Publisher Teresa Wippel, right, and advertising sales director Kathy Hashbarger at the LION conference in Nashville.

A week ago, I returned home from a whirlwind trip to Nashville, Tenn. — this year’s location for the annual gathering of Local Independent Online News publishers. I sit on the national board of this organization, which has more than 200 members in the U.S. and internationally.

It’s no surprise that our acronym — and our mascot — is LION. Lions are associated with pride courage, and strength — all attributes necessary to survive in today’s uncertain world of journalism, where newspapers are shrinking or disappearing altogether. Online news organizations have their own set of challenges, with fierce competition from tech giants like Facebook and Google that suck up the majority of digital advertising dollars. In fact, Facebook and Google bring in more advertising revenue than ad revenue from all U.S. newspapers combined!

(As an aside, in doing research for this column, I was surprised to learn that lions — like news organizations — are also disappearing. According to, in the last 21 years the lion population has plummeted by an estimated 43%. Today, lions are extinct in 26 African countries and there are an estimated 30,000 wild lions remaining.)

Those of you who read this occasional column from me know that I am passionate about figuring out how to make online news sustainable — for several reasons.

First, I sincerely believe that journalism is the cornerstone of our democracy, ensuring that citizens can learn about the actions of their local government and participate in the decision-making process. Some people have been sharply critical of journalism organizations these days, and it’s easy to lose sight of the importance of an unbiased new source that represents all viewpoints, as we are often surrounded in our comfortable social media bubbles by like-minded individuals.

Second, it is key to journalism’s survival that we offer a path forward for those young people considering a journalism career. How do we ensure that those who decide to pursue this work — so critical to our way of life — can make a living doing it?

Third, I would argue that the current funding model for journalism is not sustainable. One of the speakers in Nashville called it “an accident of history” that journalism — a key function of our democracy — is funded through advertising revenue. This has become increasingly evident as the internet has stripped away the past “cash cows” of the news business, from classified ads to Sunday real estate sections.

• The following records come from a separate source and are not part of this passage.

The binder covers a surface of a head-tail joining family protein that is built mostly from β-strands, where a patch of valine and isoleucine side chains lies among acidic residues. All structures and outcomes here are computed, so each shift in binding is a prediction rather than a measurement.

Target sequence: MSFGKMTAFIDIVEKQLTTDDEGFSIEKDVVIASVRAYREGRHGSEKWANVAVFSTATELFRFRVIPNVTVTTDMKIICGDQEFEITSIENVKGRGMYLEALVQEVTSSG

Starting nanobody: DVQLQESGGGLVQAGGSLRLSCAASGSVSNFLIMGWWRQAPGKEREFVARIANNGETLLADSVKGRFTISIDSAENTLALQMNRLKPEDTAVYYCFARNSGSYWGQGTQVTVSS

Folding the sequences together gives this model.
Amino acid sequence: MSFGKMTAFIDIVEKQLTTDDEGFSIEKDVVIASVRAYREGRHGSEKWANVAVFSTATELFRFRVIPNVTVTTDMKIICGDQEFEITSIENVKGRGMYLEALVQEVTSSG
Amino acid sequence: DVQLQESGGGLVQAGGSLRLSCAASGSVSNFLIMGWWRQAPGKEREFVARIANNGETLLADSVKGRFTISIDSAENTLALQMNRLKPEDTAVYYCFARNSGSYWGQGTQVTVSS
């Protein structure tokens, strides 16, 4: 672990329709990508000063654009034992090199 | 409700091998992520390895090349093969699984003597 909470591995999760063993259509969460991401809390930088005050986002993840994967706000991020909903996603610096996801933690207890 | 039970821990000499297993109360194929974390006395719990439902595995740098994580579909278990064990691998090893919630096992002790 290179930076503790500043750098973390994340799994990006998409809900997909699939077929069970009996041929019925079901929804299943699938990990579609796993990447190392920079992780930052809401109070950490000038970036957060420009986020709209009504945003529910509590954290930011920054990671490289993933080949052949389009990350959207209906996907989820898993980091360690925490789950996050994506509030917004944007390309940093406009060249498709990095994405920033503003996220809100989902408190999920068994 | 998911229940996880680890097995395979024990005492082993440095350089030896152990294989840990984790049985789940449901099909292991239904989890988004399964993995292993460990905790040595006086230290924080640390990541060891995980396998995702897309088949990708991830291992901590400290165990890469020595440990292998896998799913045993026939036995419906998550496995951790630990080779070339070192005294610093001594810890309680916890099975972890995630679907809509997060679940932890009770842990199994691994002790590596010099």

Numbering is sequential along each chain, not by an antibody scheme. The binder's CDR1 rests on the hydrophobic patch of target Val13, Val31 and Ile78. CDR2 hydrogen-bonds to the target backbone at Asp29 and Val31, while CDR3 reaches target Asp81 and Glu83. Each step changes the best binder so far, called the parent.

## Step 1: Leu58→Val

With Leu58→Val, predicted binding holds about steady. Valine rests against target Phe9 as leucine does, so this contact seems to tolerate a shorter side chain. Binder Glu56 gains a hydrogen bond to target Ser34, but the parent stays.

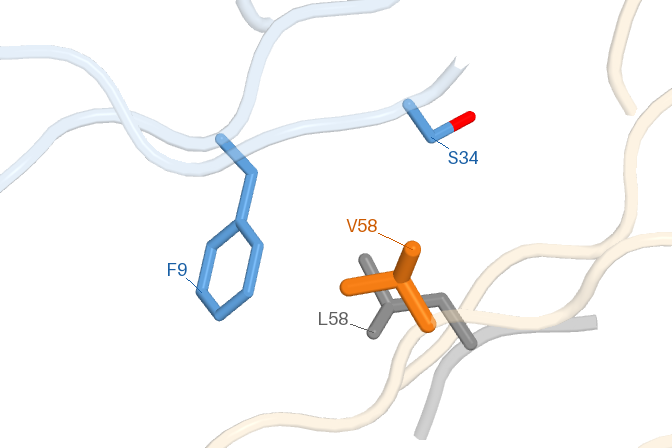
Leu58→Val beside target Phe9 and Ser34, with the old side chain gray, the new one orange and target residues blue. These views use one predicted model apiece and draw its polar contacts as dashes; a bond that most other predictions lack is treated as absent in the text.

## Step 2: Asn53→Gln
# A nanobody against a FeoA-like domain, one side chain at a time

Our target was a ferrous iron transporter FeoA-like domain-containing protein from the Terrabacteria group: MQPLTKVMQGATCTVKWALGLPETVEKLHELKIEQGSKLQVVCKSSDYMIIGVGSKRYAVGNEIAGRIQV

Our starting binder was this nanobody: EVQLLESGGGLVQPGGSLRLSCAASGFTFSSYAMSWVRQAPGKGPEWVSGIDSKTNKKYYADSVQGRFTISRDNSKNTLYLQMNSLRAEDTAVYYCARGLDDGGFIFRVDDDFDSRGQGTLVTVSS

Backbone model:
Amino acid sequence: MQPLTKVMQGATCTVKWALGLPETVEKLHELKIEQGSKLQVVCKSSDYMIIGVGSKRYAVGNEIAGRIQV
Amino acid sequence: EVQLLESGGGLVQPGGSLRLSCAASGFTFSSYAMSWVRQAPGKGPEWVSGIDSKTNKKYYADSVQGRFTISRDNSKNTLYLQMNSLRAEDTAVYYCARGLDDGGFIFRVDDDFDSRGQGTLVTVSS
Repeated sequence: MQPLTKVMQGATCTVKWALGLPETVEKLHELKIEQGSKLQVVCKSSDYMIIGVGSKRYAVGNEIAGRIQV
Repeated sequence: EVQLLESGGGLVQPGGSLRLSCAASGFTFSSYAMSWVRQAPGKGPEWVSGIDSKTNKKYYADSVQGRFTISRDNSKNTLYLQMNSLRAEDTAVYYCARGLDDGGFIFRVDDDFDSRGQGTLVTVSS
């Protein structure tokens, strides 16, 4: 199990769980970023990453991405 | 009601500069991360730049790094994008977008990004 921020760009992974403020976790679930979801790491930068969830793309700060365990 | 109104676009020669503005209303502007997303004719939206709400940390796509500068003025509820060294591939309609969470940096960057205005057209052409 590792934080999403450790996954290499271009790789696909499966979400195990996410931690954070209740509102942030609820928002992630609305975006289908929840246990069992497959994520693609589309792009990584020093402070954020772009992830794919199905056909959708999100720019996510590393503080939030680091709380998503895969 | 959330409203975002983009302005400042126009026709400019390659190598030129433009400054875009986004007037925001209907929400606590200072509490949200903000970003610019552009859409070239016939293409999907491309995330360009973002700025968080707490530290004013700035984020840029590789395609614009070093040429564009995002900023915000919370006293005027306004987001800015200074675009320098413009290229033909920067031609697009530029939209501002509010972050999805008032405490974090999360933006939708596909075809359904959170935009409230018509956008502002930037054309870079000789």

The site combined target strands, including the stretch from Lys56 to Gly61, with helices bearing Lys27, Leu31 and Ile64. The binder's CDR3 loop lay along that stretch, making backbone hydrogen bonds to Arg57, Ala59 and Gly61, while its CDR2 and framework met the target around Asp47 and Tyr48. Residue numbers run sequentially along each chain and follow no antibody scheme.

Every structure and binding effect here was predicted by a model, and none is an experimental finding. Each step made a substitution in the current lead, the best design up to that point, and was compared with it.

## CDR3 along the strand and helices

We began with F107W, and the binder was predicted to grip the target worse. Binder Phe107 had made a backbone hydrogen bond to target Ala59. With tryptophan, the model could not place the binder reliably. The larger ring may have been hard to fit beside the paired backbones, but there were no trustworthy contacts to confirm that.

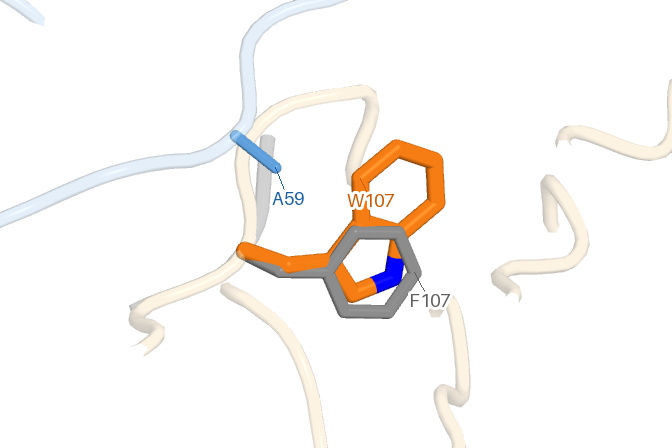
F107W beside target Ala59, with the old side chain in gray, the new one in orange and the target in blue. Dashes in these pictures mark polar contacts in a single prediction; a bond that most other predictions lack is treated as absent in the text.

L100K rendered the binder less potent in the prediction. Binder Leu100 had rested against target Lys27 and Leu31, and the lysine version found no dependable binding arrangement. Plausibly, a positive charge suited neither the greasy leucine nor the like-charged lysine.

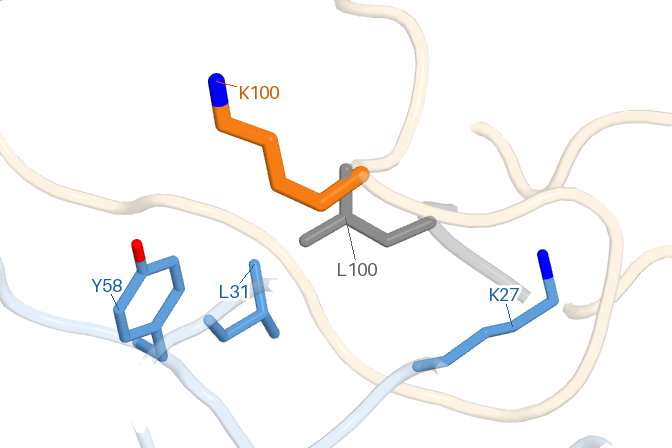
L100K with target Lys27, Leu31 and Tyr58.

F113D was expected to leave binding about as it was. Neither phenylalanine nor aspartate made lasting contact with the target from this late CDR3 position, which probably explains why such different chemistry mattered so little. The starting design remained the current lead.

Let me be clear. I am grateful to our advertisers. They do pay — excuse the ongoing analogy — the lion’s share of our expenses. We couldn’t publish today without them. But advertising revenue alone isn’t enough to fund a sustainable news organization — one that can pay a true living wage to our editorial and support staff. One that can allow for investing in continued growth. One that can serve the community long term.

That’s why I believe that the future of local journalism rests on increasing reader-based support. You pay for your morning coffee. You pay for your monthly haircut or manicure. You pay for your oil change. Gathering and producing the news costs money, and someone needs to pay for that too.

That is why I have continued to ask the readers of our three online news communities in Edmonds, Lynnwood and Mountlake Terrace to consider a monthly contribution to support our work. We have recently revamped our online support system to make it both easy and secure for you to do that — using a credit card of your choice. Or you can mail us a regular or one-time paper check, which many readers do. Learn more about either option here.

Finally, unlike the often-disparaged “blogs” of years ago, be assured that professionally gathered online news is here to stay. The economics of producing and distributing a print publication are difficult at best. The changing demographics indicate that most people are getting their news online. What we do here is not a hobby or a whim. As publisher of the My Neighborhood News Network of publications covering South Snohomish County, I can assure you that we are in it for the long haul. My Edmonds News and MLTnews were founded 10 years ago. Lynnwood Today was started nearly nine years ago. We pride ourselves on being professional, fair, honest and reputable. We acknowledge and correct our mistakes. We always strive to do better.

In short, I believe that 11 years in, we deserve the support of our community. I hope that you agree — and will support us today.